Emergency services said dozens had been injured in the magnitude 6.0 quake, which struck in the middle of the night, sending thousands of people running into the streets in towns and cities across the Emilia Romagna region.
Emergency workers were sifting through the rubble of collapsed buildings for victims, hours after the quake and several aftershocks struck at 0200 GMT on Sunday local time.
Four of the dead were night-shift workers in factories which collapsed, including two who were crushed when the roof of a ceramics factory caved in the town of Sant'Agostino.
A 37-year-old German woman and another woman aged over 100 were reported to have died from shock.
The quake caused "significant damage" to historic buildings as it rattled the cities of Bologna, Ferrara, Verona and Mantua, Italy's culture ministry said.
"According to first reports, damage to the cultural heritage is significant," the ministry said, adding that it was carrying out "more detailed verifications with firemen and the civil protection service".
Italian television showed many historic buildings, including churches, reduced to heaps of rubble.
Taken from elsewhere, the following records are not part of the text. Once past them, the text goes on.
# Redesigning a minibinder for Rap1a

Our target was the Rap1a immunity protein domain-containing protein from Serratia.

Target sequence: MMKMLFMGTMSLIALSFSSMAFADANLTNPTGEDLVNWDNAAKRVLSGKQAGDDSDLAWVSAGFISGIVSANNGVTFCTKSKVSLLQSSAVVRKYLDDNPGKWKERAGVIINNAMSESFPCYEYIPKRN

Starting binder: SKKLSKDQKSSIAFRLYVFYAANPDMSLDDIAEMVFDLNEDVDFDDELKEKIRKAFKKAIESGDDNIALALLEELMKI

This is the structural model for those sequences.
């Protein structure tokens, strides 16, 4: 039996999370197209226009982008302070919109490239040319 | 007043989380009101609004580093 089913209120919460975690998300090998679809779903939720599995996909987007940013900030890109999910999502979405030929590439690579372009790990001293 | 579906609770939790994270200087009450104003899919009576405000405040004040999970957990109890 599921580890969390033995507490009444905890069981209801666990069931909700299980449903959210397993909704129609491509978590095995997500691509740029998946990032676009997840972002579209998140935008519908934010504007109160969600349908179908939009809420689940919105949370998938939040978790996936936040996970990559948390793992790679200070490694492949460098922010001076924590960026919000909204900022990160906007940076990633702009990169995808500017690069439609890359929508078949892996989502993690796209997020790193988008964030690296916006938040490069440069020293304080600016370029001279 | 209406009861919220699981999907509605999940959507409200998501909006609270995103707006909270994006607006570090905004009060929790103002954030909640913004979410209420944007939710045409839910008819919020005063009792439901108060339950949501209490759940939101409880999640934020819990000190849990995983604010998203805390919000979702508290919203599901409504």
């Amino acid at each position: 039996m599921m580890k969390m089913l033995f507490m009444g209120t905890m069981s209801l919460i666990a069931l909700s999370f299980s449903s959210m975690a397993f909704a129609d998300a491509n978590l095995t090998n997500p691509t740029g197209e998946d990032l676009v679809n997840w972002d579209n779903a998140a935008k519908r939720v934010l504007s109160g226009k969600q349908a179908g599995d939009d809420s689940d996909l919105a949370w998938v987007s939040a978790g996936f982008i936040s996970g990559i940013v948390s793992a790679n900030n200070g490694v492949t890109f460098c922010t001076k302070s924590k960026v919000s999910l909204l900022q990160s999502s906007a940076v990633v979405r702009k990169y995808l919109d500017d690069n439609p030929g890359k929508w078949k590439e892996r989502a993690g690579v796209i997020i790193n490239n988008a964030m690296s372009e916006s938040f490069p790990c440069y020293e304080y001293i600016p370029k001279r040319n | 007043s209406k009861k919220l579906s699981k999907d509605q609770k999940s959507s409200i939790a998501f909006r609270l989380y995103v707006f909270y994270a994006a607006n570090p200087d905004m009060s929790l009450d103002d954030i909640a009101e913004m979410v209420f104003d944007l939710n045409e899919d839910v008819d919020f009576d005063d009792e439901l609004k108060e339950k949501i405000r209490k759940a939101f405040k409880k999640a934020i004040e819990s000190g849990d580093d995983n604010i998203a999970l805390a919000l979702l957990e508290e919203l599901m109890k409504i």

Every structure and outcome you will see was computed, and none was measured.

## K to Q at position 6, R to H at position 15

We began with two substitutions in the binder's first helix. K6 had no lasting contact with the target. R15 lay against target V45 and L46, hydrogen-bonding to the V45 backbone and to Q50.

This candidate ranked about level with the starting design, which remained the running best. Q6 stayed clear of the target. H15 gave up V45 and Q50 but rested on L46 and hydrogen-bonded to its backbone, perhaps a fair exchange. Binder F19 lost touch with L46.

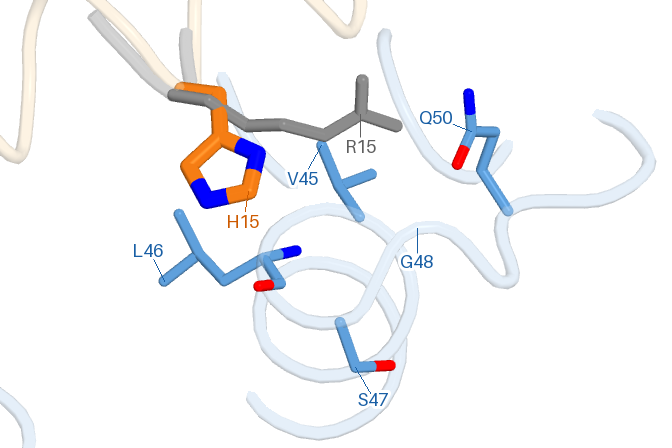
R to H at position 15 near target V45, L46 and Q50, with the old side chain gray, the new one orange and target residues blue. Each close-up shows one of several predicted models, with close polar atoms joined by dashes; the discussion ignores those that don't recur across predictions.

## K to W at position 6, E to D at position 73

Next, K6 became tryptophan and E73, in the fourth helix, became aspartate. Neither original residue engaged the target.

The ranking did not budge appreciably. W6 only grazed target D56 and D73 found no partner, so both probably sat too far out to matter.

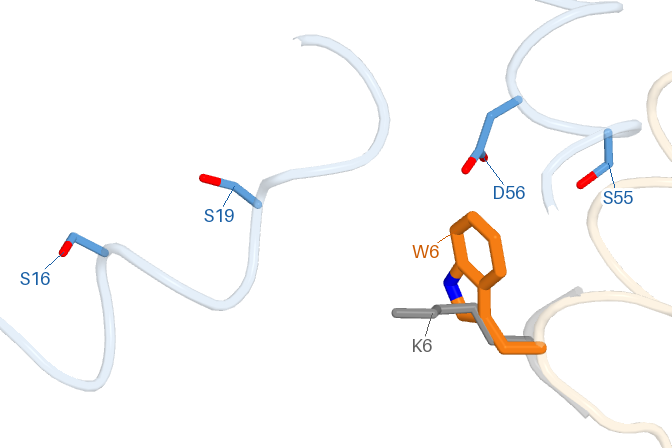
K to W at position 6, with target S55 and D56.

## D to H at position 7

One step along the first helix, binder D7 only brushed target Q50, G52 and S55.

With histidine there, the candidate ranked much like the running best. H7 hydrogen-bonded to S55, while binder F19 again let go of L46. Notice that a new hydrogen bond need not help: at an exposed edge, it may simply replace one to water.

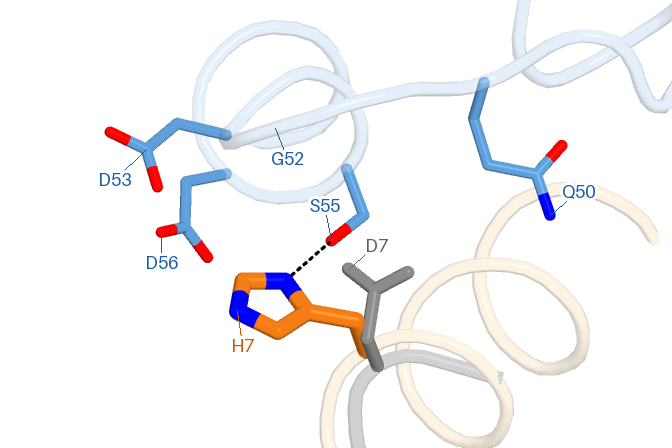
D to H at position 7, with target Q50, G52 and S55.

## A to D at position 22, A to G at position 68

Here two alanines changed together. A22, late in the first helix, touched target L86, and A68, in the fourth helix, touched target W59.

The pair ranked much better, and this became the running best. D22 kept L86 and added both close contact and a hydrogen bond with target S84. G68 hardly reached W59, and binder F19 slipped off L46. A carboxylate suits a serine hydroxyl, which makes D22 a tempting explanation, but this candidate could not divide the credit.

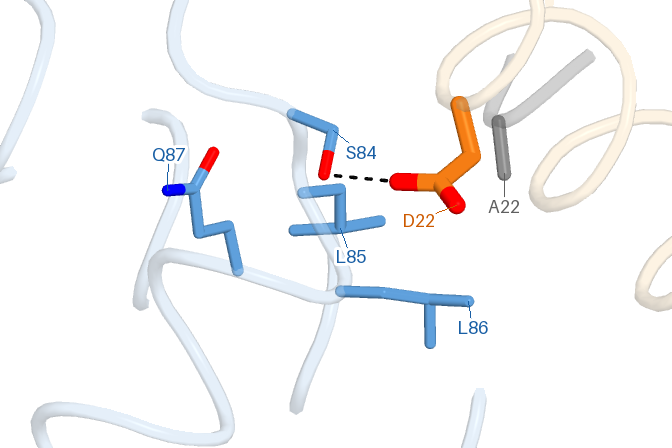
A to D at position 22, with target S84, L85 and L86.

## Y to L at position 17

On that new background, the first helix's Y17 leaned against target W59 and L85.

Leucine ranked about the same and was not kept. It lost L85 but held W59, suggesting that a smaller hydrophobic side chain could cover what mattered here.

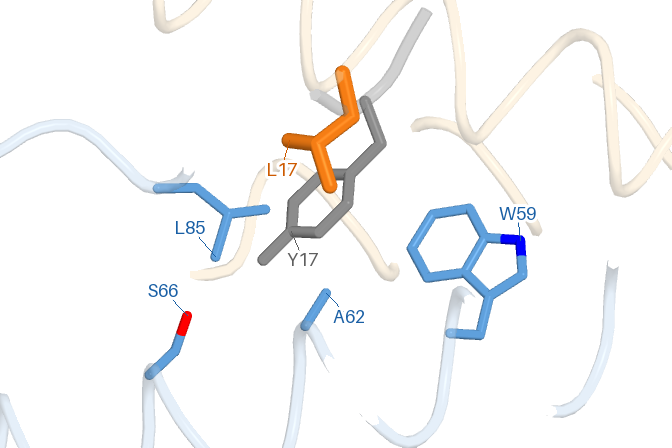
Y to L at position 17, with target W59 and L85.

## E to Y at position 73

Cars had been crushed under falling masonry, and the Civil Protection Agency had evacuated hundreds of elderly and vulnerable people to makeshift communal shelters in Finale Emilia and towns near the epicentre.
"We were very afraid; all the village went out into the street after the first shock," Umberto Mazza, the mayor of Ostiglia, near Mantua, told the ANSA news agency. "After the second, many took shelter in their cars, but fortunately the damage was fairly limited, above all affecting churches."
Authorities said the quake's epicentre was the commune of Finale Emilia, 36km north of Bologna, at a depth of only 5.1km.
One of the men killed in the ceramics factory collapse, Nicola Cavicchi, 35, "wanted to go to the seaside but because of the bad weather forecast he decided to go to work to replace a colleague who was sick," a family member told local media.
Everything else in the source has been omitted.